The mission comes as South Africa seeks to burnish its international credibility, days after the White House expressed concerns about its ties with Russia, prompting Pretoria to pull out of a trade deal with the US. After the call of MPs.

African countries have been divided over their response to the war, with some taking Ukraine’s side, while others remain neutral or gravitate towards Moscow.

Analysts say both Kiev and Moscow are convinced that while the African mission’s chances of a proper peace look incredibly slim, they can win on the battlefield.

Nikolaenko said that territorial concessions by Ukraine were not on the table.

Ukrainian political analyst Anatoly Oktysiuk said of the African leaders, “They won’t be able to offer us anything in terms of conflict resolution.”

“They cannot play the role of mediators. They have very little political weight, they do not influence anything.”

Still, analysts said the mediation effort could give hope of winning some concessions from the Kremlin ahead of a Russia-Africa summit next month.
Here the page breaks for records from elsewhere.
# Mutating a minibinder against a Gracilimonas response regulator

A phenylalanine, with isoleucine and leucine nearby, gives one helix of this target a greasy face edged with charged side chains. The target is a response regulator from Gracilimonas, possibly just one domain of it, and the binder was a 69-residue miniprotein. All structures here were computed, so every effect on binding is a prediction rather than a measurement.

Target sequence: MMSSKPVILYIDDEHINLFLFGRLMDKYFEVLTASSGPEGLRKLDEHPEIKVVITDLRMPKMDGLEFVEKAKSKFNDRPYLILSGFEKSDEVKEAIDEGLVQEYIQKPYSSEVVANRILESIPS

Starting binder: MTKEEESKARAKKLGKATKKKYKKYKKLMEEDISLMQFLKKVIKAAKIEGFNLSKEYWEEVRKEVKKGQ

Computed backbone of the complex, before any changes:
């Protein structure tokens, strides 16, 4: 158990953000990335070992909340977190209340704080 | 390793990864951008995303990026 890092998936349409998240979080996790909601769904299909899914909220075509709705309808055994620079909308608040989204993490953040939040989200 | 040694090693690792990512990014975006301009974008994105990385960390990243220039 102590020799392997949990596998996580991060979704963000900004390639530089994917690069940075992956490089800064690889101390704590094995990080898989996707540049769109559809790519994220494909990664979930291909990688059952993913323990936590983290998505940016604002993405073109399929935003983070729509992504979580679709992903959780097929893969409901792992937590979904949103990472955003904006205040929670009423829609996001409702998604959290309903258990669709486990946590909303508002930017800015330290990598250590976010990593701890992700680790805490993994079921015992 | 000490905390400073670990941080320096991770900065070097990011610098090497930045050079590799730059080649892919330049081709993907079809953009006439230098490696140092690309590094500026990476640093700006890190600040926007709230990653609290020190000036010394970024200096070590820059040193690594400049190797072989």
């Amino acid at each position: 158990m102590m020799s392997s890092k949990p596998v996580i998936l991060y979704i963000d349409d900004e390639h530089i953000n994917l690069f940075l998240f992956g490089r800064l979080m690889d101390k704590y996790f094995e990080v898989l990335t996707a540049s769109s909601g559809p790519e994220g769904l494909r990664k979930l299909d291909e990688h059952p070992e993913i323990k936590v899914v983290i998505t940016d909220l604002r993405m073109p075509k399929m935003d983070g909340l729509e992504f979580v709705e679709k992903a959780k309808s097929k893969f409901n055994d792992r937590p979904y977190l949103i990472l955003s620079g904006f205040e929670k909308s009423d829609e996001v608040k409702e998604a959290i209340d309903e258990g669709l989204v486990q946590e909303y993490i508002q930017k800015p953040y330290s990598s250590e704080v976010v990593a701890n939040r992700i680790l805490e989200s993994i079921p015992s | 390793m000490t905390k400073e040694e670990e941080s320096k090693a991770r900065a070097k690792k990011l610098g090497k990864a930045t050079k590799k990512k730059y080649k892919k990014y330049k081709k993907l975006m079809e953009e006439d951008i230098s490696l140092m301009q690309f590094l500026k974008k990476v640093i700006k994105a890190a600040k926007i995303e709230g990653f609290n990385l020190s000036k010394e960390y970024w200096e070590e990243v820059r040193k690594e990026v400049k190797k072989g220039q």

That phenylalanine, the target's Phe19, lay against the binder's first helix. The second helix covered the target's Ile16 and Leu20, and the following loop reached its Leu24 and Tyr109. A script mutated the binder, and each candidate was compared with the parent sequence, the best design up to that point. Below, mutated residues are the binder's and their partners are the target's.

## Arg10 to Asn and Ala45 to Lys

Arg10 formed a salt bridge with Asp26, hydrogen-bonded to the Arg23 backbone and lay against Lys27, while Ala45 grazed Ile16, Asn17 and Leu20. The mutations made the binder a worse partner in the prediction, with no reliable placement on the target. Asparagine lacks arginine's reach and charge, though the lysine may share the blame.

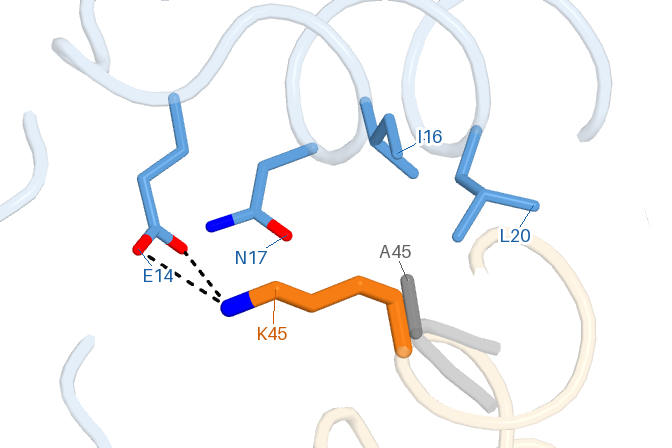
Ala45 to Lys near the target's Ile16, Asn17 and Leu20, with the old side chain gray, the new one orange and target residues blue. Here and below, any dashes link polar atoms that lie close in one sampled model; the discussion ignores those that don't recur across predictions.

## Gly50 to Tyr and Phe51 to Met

Securing the future viability of a deal allowing grain from Ukraine to access the global market – an agreement Moscow has threatened to abandon – will be a goal.

Other analysts have suggested that prisoner swaps and fertilizer exports will also be on the agenda in Moscow.

“It’s theatre,” Professor Jeremy Seekings of the University of Cape Town said of the peace effort.

Ramaphosa “really needs something to restore his credibility. And he’s clutching at straws, because it’s a very long shot.”